Факты. Доказательства. Во-первых, брови. Оберон был убежден, что прямая линия сросшихся бровей, которую дети (правда, не все) унаследовали от Вайолет, несомненно, имела к ним какое-то отношение. У Августа из широких и темных, сросшихся над переносицей бровей торчали длинные волоски, какие бывают на кошачьей морде. У Норы была похожая линия бровей, у Тимми Вилли — тоже, хотя, став девушкой, она постоянно их подбривала и выщипывала. Большинство младших Маусов, походивших скорее на Деда, этой приметы были лишены, как и Джон Шторм и сам Дед.
Оберон тоже пошел в них.
Вайолет всегда говорила, что в той части Англии, откуда она родом, сросшаяся линия бровей означает, что перед вами буян с криминальными задатками — возможно, даже маньяк. Она посмеивалась над этим и над предположениями Оберона: в энциклопедически исчерпывающем справочном аппарате последнего издания «Архитектуры» о бровях не упоминалось ни единым словом.
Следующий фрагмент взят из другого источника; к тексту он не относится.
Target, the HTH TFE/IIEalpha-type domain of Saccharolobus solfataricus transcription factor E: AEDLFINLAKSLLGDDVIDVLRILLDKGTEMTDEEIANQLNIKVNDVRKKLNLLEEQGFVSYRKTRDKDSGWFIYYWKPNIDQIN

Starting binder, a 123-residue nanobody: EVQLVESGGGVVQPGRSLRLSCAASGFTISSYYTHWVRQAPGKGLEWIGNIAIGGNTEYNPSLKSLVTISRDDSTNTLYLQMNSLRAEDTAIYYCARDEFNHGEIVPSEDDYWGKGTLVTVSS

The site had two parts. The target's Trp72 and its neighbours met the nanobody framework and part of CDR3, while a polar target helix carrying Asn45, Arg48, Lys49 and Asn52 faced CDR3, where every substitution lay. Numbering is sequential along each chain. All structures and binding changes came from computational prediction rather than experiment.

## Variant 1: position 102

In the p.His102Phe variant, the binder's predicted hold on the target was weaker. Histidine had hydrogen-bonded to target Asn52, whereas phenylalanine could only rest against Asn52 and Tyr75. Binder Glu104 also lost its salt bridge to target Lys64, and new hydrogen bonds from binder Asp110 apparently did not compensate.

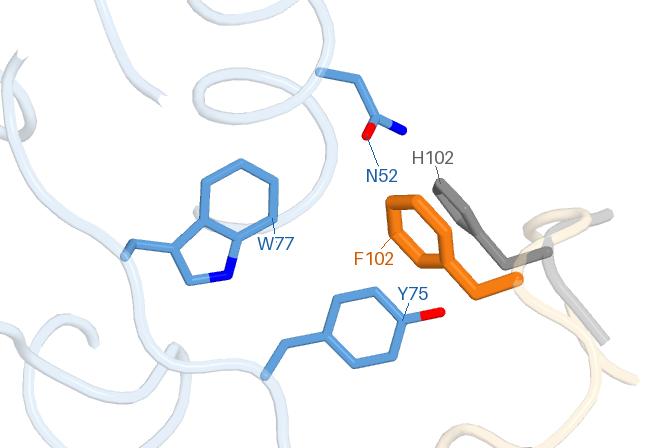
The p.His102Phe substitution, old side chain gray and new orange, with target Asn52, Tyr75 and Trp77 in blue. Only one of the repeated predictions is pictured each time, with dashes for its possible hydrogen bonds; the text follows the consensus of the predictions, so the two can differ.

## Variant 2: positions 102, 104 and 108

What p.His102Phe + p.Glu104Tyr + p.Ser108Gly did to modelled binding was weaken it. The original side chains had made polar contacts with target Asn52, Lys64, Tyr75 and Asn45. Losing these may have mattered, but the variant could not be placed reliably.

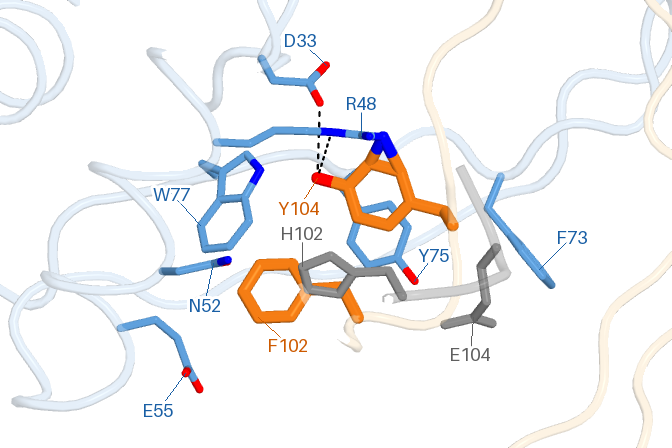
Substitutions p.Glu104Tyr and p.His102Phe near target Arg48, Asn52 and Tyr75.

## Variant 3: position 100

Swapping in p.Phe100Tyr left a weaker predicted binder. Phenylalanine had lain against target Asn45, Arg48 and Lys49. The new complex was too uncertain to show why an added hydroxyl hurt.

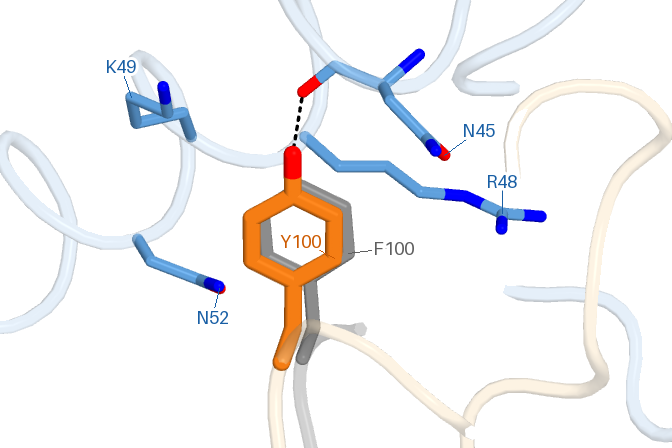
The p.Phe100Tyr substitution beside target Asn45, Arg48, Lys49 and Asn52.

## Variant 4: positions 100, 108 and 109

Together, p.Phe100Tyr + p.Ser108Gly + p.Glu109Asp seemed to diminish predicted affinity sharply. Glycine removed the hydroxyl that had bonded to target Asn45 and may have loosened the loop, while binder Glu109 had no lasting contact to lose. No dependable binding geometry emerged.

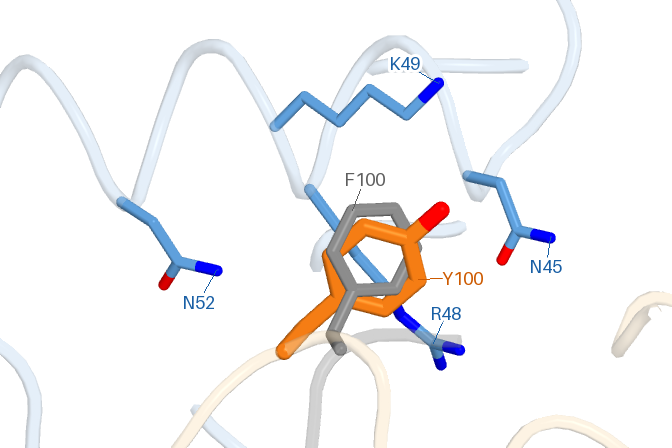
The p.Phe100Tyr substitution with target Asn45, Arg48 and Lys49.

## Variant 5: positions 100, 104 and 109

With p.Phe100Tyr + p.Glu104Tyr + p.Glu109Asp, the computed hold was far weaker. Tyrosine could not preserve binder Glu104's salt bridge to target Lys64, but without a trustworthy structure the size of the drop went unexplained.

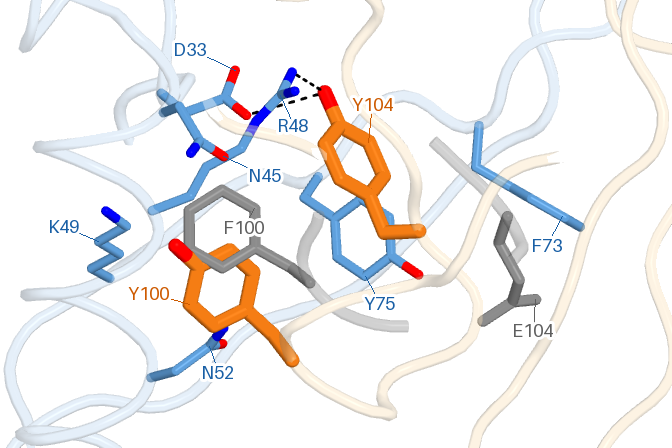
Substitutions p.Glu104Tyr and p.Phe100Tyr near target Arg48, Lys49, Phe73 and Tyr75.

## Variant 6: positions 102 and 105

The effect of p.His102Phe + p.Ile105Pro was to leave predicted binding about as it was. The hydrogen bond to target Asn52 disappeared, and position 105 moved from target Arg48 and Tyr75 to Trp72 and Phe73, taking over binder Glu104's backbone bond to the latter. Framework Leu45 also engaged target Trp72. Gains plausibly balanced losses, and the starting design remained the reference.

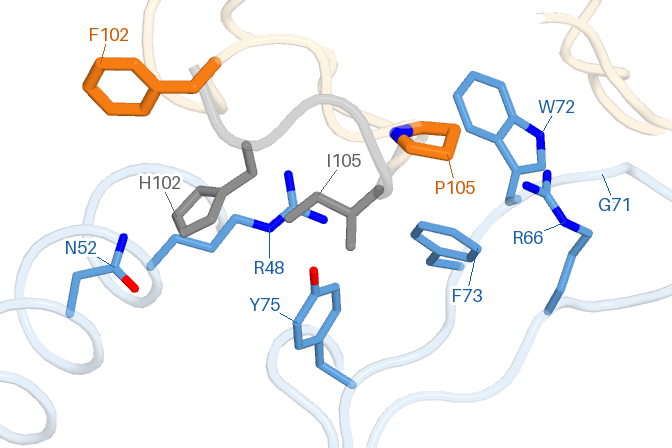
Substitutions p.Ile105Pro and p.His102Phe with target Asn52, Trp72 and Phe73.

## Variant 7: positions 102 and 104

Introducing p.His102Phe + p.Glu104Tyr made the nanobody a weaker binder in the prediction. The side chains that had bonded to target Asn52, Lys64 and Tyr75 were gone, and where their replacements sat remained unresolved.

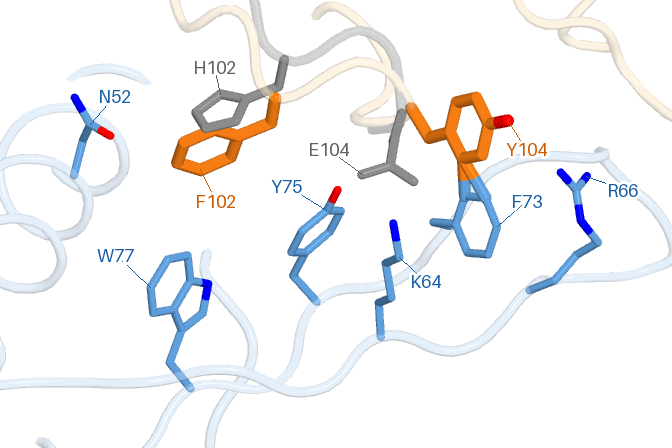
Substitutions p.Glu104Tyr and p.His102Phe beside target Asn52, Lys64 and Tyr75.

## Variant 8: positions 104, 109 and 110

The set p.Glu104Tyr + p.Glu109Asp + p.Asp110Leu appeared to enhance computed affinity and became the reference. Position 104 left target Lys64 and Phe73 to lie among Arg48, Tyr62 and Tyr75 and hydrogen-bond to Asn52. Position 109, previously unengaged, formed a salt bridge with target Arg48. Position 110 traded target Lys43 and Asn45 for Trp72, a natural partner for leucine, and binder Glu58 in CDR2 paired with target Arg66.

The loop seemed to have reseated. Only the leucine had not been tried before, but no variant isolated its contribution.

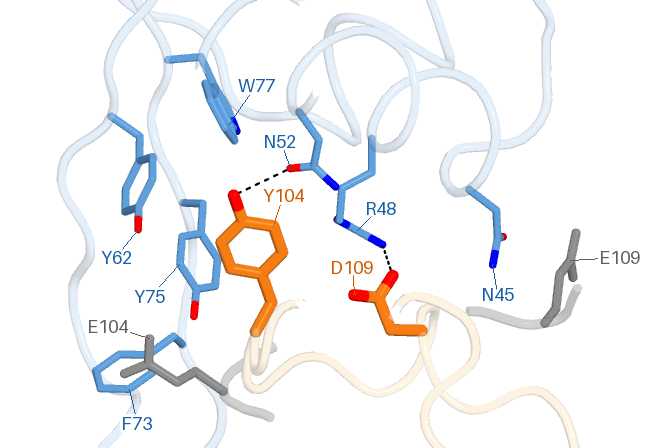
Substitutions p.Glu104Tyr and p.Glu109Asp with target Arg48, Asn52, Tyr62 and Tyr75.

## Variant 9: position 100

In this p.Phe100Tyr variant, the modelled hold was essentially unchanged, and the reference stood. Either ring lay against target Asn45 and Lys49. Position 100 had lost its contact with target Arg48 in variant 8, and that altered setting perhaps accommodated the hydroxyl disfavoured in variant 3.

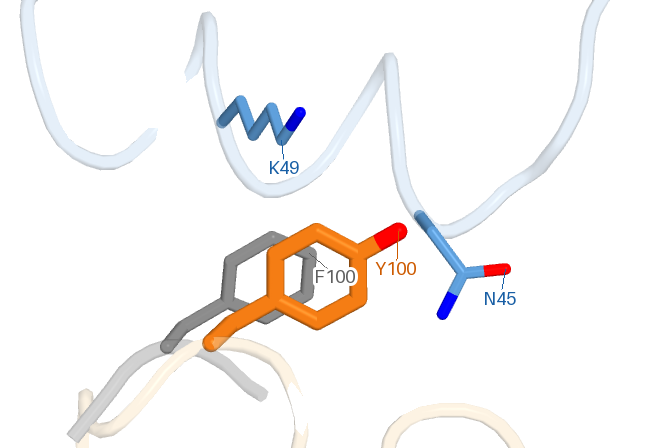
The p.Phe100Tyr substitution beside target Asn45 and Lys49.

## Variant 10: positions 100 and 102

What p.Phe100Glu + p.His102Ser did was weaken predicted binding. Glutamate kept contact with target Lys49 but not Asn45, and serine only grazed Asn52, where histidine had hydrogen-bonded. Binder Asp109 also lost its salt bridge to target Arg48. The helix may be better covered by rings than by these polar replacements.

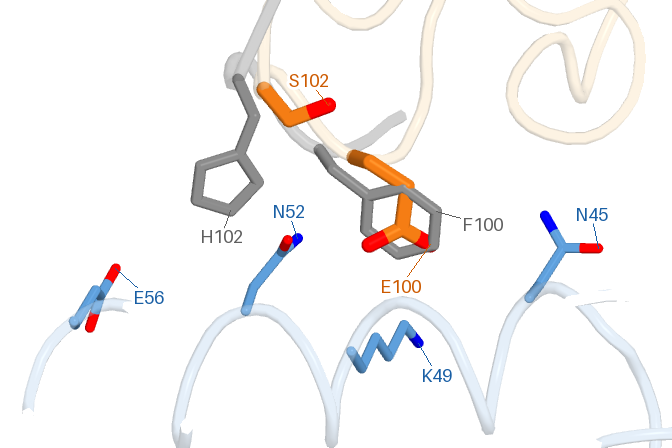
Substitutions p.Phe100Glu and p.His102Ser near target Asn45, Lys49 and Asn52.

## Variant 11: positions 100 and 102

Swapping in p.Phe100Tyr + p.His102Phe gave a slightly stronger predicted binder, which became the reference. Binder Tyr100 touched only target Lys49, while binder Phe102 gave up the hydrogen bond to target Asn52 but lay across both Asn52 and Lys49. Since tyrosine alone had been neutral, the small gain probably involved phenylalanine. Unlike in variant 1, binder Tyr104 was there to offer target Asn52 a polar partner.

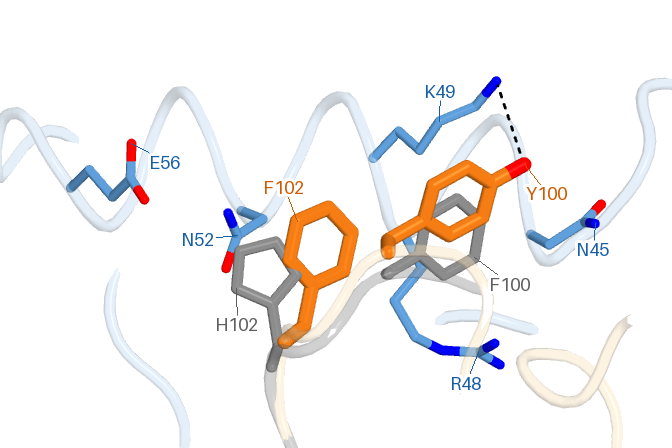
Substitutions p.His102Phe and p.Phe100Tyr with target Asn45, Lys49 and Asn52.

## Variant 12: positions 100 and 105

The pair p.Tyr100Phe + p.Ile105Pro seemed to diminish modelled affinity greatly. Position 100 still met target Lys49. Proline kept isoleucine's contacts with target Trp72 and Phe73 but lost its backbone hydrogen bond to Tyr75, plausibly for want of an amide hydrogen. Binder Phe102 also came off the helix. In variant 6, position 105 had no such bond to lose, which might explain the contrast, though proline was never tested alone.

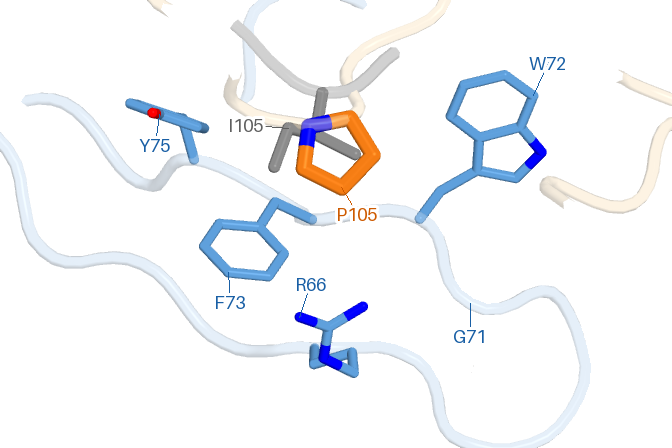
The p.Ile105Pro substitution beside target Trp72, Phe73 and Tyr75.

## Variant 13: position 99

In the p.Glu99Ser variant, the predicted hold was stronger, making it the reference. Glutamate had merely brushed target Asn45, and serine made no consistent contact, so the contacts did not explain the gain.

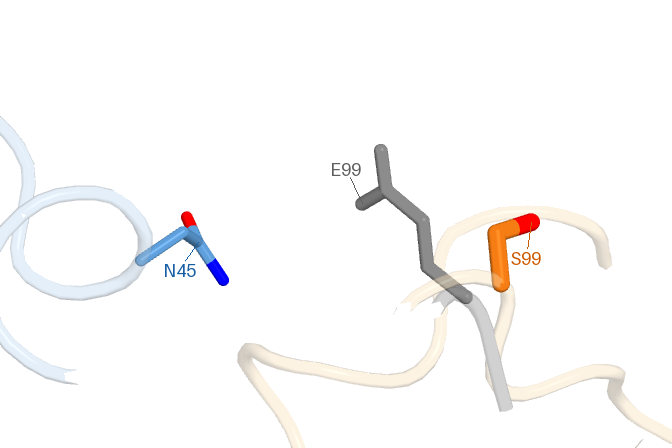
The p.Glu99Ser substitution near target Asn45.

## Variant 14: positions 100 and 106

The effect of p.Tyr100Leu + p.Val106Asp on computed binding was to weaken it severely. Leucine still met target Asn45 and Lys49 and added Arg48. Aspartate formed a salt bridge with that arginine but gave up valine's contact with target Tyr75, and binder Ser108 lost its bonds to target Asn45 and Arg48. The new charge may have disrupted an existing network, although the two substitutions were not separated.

Ладно. Возможно, вся эта петрушка с бровями являлась для него всего лишь способом уяснить, почему ему отказано в доступе, почему он не в состоянии их увидеть, хотя его камера их запечатлевает; Вайолет их видела, и Нора тоже какое-то время обладала этой способностью. Дед часами толковал о малых мирах и о тех, кто мог попасть туда, но у него не было доводов, не было ни малейших доводов; он сосредоточенно разглядывал снимки, сделанные Обероном, и рассуждал о необходимости увеличить и укрупнить кадр, использовать специальные объективы. Он сам плохо понимал, о чем говорит, но Оберон проделал в этом направлении ряд экспериментов, пытаясь найти дверь. Затем Дед с Джоном настояли на публикации отдельных фотографий из его коллекции в брошюрке — «религиозной книжке для детей», по определению Джона, к которой Дед присовокупил комментарии, изложив в них свои воззрения на проблемы фотографии, причем так отчаянно напортачил, что никто, а дети — в особенности, не обратил на книгу ни малейшего внимания[90]. Оберон так и не простил старшим этого провала. И без того размышлять над явлением непредвзято, с научных позиций, было довольно непросто, а если еще подозревать, что тебя считают либо сумасшедшим, либо безнадежно одураченным, и все только и твердят об этом... Или, по крайней мере, те немногие, кто удосужился дать какой-то отзыв.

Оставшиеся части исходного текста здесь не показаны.